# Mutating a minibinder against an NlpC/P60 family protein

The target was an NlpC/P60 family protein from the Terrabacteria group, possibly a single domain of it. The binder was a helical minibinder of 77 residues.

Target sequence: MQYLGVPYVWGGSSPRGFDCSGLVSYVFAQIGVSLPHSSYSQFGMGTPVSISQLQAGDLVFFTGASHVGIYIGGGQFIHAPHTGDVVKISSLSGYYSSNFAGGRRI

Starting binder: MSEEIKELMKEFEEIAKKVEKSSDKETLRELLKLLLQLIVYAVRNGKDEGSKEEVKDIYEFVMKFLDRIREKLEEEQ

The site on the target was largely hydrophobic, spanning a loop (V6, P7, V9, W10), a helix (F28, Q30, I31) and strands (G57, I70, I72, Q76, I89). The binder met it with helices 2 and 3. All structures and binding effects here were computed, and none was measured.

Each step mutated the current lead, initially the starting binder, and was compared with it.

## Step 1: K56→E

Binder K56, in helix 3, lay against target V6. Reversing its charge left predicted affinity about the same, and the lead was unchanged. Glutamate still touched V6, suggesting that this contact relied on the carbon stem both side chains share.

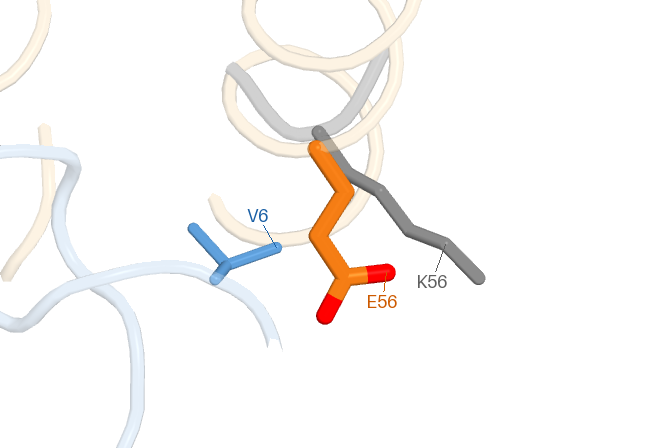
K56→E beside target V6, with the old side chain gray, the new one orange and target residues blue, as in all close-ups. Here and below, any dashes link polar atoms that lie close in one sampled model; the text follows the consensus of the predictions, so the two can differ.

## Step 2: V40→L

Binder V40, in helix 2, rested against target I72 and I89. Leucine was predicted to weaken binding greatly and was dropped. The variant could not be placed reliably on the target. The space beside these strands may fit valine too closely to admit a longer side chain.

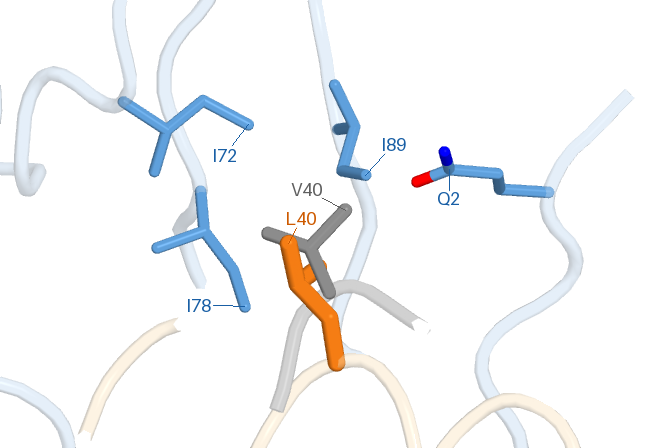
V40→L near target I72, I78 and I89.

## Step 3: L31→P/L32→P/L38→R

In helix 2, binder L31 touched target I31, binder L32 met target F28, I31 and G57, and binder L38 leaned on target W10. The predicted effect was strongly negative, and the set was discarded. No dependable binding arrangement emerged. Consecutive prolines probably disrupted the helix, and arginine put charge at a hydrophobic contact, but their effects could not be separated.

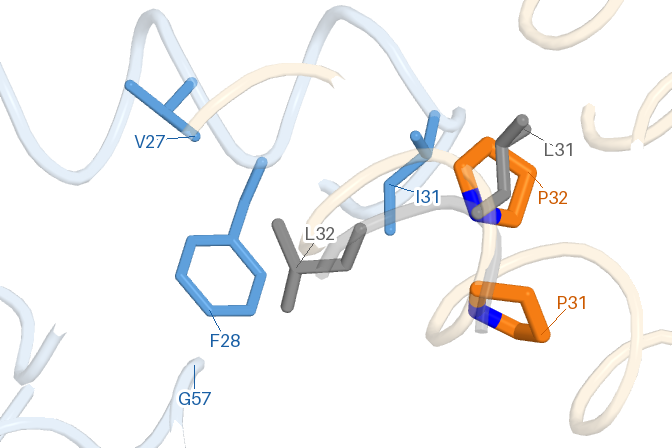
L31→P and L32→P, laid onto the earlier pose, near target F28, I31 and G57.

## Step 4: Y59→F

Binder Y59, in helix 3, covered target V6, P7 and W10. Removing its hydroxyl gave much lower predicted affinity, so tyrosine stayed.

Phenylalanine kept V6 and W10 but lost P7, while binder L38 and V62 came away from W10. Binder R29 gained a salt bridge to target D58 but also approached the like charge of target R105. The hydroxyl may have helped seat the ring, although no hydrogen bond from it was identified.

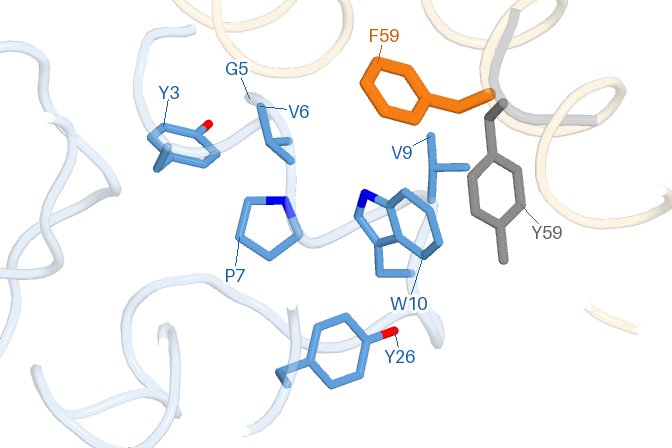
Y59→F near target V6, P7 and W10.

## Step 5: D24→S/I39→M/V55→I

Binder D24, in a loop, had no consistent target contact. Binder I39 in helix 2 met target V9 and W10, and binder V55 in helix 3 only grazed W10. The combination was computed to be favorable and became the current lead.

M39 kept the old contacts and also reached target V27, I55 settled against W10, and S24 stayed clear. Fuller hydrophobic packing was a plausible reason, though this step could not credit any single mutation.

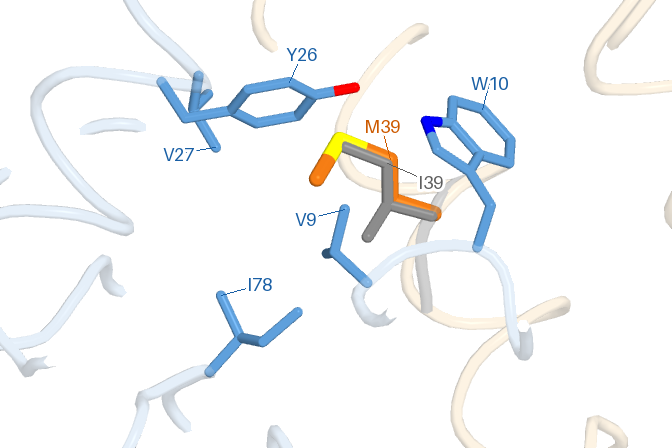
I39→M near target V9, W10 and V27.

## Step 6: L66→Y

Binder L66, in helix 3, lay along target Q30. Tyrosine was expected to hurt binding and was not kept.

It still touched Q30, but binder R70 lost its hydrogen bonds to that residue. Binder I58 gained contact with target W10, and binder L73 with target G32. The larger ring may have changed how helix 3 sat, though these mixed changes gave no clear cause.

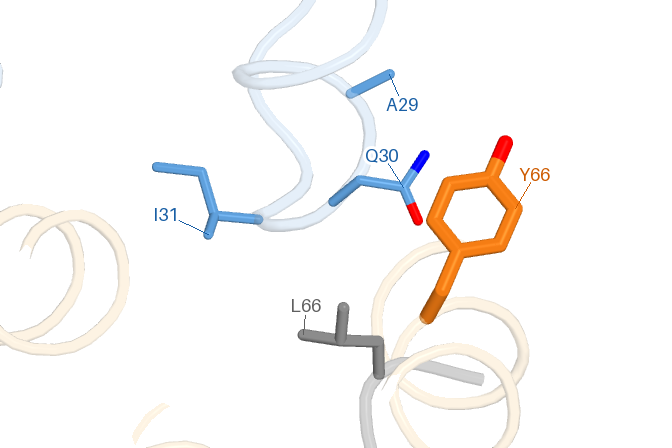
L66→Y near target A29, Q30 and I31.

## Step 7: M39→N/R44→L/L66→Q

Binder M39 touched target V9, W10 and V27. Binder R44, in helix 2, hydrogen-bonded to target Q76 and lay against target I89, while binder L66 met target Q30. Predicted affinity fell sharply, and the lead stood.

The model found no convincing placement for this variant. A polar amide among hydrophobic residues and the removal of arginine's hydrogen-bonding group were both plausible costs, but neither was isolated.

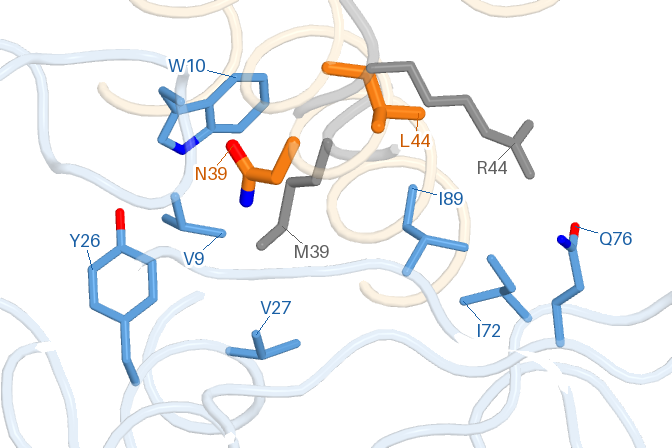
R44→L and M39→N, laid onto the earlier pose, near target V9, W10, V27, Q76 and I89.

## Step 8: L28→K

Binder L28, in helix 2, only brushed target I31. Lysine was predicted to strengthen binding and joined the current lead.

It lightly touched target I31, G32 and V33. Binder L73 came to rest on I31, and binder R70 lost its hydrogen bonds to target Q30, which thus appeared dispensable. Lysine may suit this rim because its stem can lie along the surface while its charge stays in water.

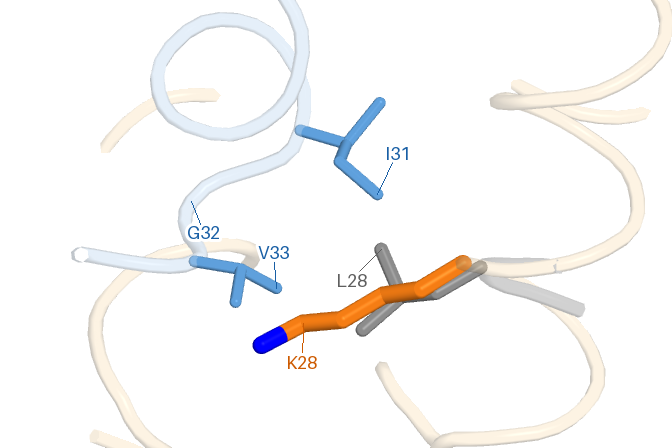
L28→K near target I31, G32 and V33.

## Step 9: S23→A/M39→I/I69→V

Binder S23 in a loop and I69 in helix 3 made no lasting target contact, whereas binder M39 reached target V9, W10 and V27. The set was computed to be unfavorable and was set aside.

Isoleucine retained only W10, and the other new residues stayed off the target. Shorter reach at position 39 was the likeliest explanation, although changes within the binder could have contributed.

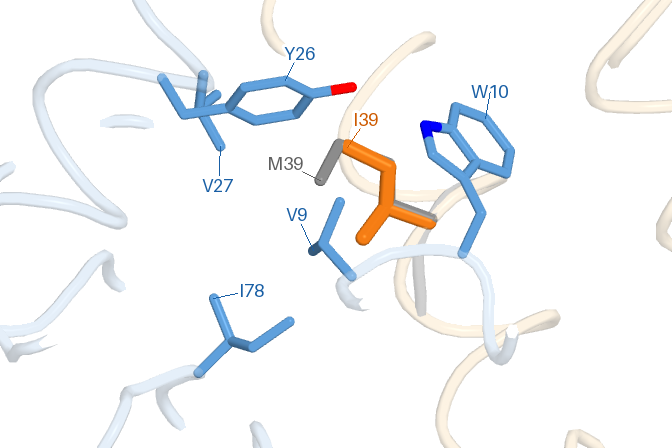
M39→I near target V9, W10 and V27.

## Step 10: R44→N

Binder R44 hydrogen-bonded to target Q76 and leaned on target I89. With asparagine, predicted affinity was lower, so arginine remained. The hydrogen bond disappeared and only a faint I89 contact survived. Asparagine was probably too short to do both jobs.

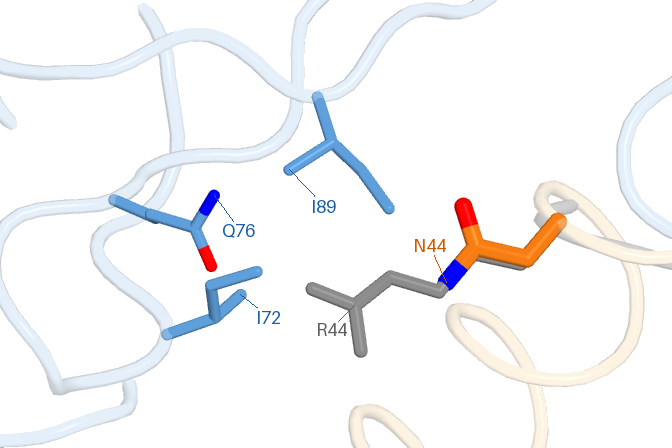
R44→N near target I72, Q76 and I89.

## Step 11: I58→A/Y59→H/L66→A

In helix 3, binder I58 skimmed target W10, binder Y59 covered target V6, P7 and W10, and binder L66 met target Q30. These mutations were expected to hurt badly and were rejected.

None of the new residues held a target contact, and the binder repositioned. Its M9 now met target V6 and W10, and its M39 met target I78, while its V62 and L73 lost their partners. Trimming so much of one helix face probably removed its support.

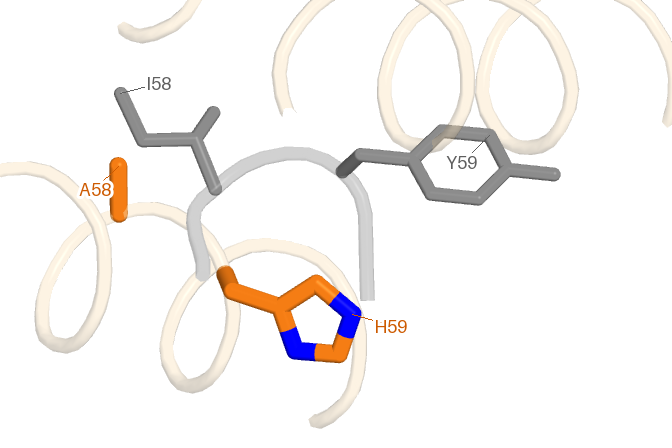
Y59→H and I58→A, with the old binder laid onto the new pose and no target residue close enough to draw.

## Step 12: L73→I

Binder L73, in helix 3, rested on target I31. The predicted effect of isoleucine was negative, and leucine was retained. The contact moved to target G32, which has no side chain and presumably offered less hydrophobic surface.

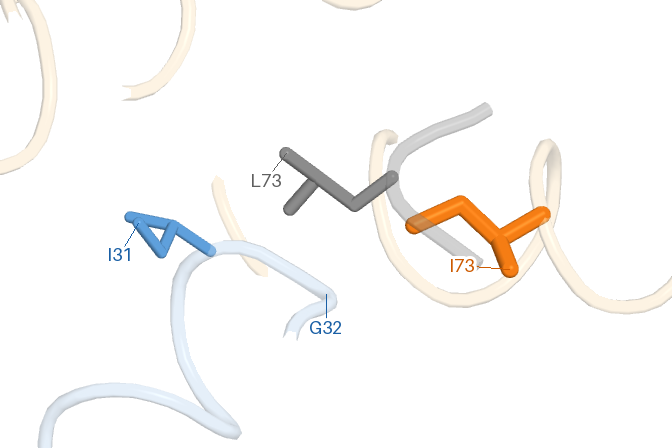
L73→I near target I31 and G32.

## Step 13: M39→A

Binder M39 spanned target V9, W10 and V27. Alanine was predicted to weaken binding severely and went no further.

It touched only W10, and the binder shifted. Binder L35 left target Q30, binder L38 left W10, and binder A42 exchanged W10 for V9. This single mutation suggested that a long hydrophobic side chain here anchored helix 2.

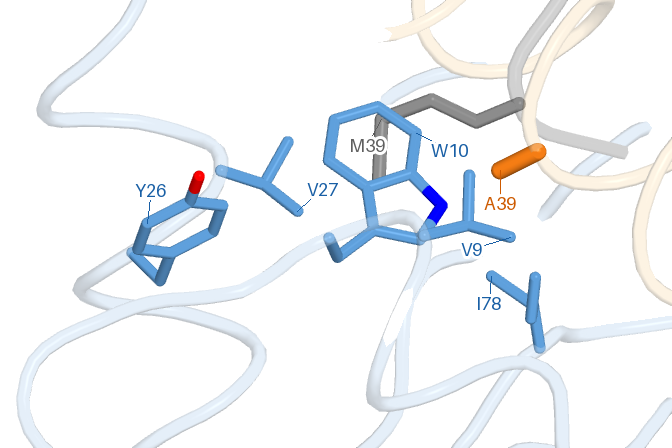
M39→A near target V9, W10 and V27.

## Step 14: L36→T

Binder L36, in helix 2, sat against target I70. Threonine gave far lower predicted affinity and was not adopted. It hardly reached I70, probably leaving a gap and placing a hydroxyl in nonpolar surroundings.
...
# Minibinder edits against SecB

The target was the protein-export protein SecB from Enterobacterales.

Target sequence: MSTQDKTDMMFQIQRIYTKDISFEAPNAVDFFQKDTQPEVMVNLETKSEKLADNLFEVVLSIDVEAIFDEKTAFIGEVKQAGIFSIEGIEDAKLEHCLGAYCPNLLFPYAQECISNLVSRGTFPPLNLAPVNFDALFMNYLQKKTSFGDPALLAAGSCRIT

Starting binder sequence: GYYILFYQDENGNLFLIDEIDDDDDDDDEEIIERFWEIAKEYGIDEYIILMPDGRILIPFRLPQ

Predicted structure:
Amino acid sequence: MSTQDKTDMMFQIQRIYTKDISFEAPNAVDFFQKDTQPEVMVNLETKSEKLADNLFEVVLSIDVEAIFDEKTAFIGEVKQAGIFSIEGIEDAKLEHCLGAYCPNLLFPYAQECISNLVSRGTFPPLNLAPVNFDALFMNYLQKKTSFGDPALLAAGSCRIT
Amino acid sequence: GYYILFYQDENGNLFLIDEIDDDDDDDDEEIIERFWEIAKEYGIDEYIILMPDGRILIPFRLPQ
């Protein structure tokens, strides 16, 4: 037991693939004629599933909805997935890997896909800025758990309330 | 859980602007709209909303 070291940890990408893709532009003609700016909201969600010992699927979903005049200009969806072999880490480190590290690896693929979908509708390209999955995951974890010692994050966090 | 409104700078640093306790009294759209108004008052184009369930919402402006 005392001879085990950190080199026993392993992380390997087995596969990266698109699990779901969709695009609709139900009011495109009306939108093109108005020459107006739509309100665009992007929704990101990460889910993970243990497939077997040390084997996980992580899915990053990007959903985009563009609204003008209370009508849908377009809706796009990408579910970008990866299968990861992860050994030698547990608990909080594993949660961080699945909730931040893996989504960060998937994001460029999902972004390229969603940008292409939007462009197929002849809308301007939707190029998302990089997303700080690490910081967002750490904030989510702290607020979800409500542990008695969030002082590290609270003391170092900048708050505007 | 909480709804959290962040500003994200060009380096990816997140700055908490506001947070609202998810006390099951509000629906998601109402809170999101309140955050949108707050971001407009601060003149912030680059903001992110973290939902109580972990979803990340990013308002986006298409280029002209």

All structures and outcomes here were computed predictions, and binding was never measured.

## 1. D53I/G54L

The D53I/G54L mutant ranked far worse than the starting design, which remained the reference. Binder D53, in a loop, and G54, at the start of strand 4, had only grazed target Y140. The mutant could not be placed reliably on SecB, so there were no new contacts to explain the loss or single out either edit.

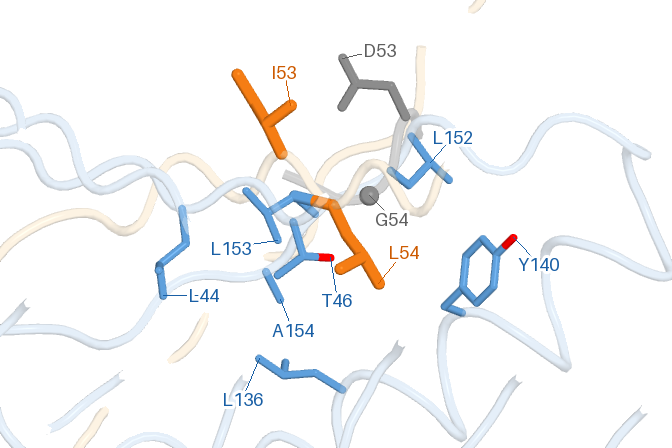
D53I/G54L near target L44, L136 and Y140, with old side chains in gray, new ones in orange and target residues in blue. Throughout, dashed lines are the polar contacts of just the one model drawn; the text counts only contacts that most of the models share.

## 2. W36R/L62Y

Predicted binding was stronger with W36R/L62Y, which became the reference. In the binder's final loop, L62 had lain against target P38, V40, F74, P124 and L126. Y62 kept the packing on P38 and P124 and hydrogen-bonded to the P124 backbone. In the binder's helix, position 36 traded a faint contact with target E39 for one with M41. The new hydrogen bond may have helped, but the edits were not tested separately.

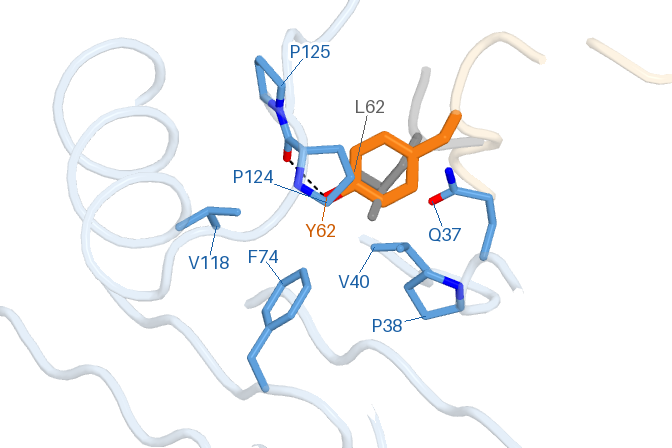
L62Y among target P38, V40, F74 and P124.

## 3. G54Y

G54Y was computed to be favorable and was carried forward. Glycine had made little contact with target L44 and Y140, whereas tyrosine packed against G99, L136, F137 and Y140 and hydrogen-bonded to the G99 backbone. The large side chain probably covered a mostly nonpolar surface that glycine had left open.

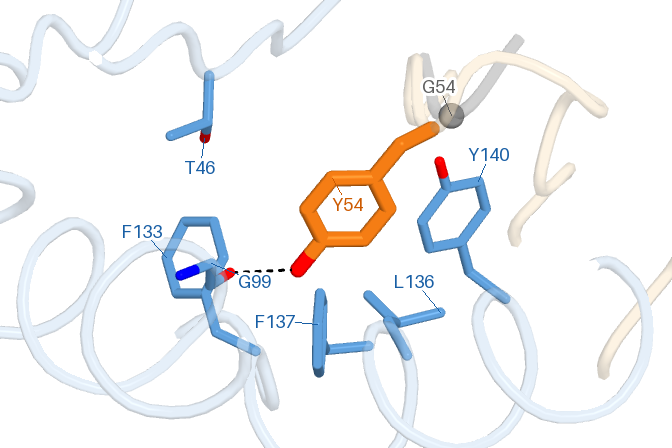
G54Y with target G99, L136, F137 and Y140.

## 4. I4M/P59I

#### [HOW TO COMPLETE THIS TASK]
Retype only this portion of the data above: the line containing "The site on", the line containing "## Step 1: K56→E", and all lines between them, exactly.

#### [EXERCISE SOLUTION]
The site on the target was largely hydrophobic, spanning a loop (V6, P7, V9, W10), a helix (F28, Q30, I31) and strands (G57, I70, I72, Q76, I89). The binder met it with helices 2 and 3. All structures and binding effects here were computed, and none was measured.

Each step mutated the current lead, initially the starting binder, and was compared with it.

## Step 1: K56→E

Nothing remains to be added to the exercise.